● TASK TO COMPLETE: Count every line that includes the string "nanobody" in the entries that follow. Nothing besides the number is needed.

Dataset records
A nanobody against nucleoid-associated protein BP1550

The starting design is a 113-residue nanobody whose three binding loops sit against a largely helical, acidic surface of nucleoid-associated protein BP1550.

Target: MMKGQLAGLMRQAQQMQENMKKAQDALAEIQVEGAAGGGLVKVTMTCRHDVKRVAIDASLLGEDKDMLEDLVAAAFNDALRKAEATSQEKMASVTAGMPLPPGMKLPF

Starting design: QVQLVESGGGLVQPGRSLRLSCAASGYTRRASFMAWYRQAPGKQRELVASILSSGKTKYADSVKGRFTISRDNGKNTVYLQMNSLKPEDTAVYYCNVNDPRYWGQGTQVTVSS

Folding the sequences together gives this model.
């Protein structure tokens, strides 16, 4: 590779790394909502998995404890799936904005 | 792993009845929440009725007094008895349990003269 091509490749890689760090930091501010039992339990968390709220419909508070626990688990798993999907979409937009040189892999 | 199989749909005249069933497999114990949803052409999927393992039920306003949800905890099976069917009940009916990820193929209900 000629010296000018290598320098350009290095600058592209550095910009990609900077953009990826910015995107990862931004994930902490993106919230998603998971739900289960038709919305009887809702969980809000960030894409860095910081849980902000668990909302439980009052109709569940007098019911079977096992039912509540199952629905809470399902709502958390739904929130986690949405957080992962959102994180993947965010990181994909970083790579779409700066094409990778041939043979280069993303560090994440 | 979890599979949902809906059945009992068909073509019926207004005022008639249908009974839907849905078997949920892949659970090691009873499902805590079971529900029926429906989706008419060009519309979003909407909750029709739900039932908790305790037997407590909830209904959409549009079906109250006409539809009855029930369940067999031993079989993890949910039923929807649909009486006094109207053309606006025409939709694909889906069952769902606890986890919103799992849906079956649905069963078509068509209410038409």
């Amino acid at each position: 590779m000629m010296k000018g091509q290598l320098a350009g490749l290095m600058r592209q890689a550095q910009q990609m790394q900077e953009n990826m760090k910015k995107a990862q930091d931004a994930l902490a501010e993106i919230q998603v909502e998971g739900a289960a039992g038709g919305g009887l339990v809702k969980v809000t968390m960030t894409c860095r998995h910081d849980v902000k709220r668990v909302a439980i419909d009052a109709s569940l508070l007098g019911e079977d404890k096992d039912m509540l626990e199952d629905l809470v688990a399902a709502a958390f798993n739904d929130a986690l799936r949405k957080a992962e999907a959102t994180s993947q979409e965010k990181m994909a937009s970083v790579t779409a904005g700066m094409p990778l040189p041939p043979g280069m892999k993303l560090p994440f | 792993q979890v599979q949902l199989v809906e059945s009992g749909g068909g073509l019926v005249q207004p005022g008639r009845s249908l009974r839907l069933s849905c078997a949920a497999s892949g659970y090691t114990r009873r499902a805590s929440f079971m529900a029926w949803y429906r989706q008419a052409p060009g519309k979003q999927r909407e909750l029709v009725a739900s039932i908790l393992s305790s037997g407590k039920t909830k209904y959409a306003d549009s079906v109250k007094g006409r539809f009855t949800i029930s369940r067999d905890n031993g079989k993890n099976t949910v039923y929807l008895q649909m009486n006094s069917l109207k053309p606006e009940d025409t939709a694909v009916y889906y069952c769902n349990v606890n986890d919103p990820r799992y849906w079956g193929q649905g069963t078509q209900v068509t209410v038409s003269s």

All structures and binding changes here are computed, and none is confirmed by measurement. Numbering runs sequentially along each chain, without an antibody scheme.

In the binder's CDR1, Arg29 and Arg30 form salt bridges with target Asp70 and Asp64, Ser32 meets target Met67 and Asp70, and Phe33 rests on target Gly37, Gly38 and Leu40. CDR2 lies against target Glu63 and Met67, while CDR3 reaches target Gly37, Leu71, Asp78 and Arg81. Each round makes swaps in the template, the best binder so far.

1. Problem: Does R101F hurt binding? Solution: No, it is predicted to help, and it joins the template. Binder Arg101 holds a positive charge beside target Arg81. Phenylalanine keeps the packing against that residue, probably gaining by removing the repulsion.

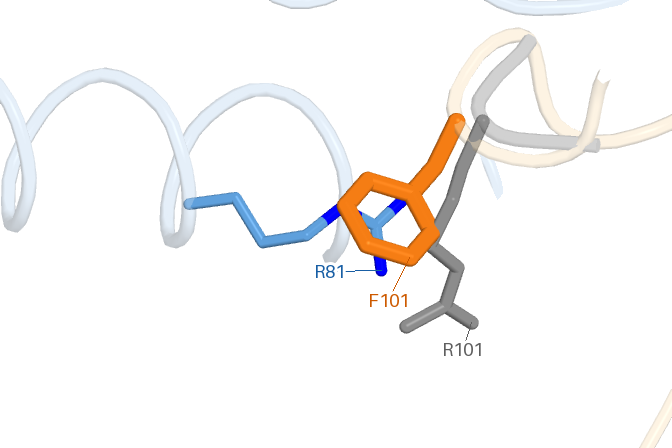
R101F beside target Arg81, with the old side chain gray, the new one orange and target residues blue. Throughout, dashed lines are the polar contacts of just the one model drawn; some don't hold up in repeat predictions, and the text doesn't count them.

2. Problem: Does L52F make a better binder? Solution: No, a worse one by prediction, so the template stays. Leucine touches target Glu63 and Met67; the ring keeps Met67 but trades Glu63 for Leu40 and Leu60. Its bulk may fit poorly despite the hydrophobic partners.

● TASK ANSWER: 2